Saved data entries
##############################

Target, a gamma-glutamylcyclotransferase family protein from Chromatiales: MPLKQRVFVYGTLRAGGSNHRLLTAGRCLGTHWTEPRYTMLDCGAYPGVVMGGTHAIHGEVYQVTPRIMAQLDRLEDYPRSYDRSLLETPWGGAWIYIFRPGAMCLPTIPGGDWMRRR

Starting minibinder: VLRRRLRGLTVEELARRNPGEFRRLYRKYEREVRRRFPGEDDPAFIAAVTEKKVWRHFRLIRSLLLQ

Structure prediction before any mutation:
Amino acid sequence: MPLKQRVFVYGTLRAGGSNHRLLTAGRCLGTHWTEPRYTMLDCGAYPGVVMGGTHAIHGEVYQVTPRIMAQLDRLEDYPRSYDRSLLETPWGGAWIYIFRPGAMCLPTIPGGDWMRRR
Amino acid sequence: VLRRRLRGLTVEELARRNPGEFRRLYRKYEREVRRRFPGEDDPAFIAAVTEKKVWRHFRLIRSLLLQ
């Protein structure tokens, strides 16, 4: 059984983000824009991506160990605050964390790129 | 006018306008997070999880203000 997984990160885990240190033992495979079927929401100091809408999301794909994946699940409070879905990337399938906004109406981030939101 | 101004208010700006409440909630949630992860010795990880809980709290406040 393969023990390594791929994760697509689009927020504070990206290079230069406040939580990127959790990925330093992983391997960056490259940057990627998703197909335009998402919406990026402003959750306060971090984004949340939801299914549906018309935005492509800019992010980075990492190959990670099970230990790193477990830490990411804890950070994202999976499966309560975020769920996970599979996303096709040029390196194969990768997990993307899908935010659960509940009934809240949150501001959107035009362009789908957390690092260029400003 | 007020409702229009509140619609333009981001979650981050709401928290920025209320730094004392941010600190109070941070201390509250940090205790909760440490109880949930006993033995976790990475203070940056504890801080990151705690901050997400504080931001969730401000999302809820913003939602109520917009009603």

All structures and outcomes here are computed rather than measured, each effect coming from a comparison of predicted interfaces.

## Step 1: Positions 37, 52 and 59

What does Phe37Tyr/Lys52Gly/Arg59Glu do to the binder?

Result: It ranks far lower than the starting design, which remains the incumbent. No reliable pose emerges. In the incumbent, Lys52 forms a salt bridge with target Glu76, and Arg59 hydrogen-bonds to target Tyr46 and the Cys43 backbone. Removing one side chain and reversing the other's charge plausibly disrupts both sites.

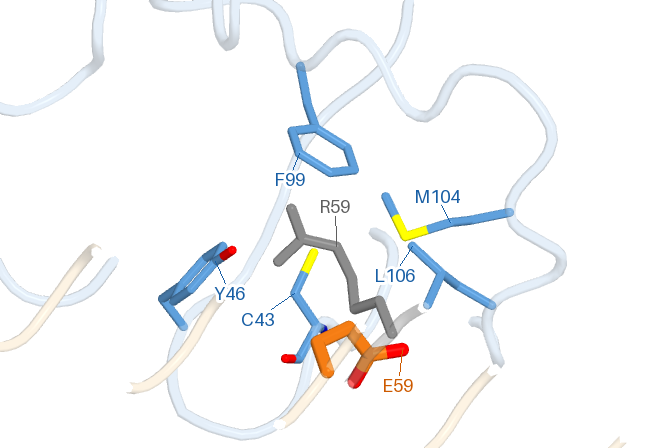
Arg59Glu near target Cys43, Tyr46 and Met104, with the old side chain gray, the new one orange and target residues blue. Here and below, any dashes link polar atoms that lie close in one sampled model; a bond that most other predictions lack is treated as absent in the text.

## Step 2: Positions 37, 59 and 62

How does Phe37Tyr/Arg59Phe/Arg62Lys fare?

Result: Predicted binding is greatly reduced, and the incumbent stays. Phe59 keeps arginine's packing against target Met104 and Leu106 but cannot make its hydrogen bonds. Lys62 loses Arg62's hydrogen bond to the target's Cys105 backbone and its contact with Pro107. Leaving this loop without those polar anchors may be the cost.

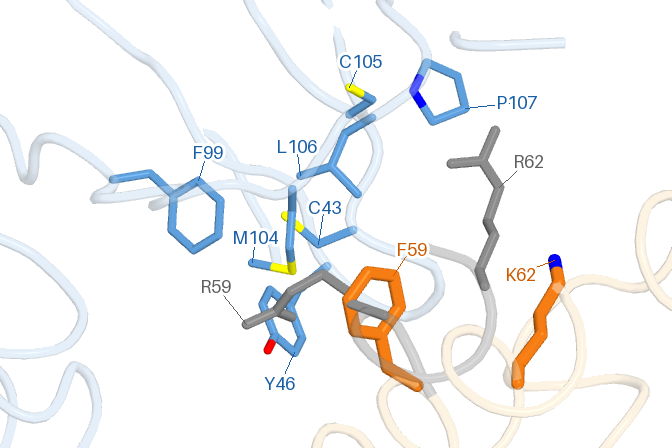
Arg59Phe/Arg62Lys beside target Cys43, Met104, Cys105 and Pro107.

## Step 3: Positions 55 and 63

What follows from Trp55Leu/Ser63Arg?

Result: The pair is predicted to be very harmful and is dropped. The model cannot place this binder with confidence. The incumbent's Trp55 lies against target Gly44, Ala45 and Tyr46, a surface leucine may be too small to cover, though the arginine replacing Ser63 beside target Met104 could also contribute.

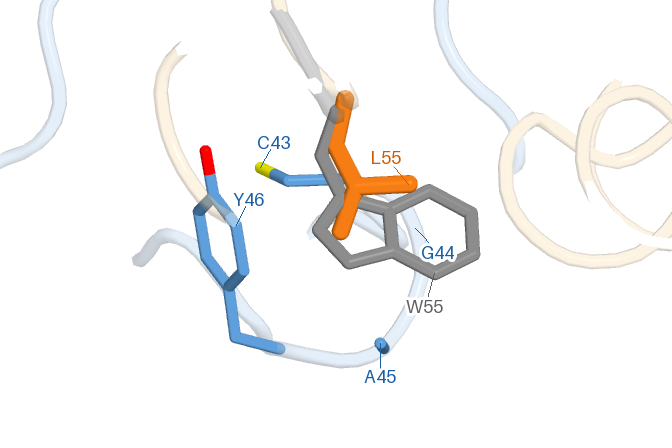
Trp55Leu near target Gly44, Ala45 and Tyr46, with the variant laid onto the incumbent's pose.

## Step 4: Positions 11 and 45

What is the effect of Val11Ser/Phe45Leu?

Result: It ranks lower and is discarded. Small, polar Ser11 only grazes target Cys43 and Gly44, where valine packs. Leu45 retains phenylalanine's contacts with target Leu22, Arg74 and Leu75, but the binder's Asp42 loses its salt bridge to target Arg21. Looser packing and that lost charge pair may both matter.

##############################

Among the entries above, find the line with "Arg59Phe/Arg62Lys beside target" and repeat exactly from there through the line with "What is the effect of Val11Ser/Phe45Leu?", leaving out the pictures.

= Answer for the task =
Arg59Phe/Arg62Lys beside target Cys43, Met104, Cys105 and Pro107.

## Step 3: Positions 55 and 63

What follows from Trp55Leu/Ser63Arg?

Result: The pair is predicted to be very harmful and is dropped. The model cannot place this binder with confidence. The incumbent's Trp55 lies against target Gly44, Ala45 and Tyr46, a surface leucine may be too small to cover, though the arginine replacing Ser63 beside target Met104 could also contribute.

Trp55Leu near target Gly44, Ala45 and Tyr46, with the variant laid onto the incumbent's pose.

## Step 4: Positions 11 and 45

What is the effect of Val11Ser/Phe45Leu?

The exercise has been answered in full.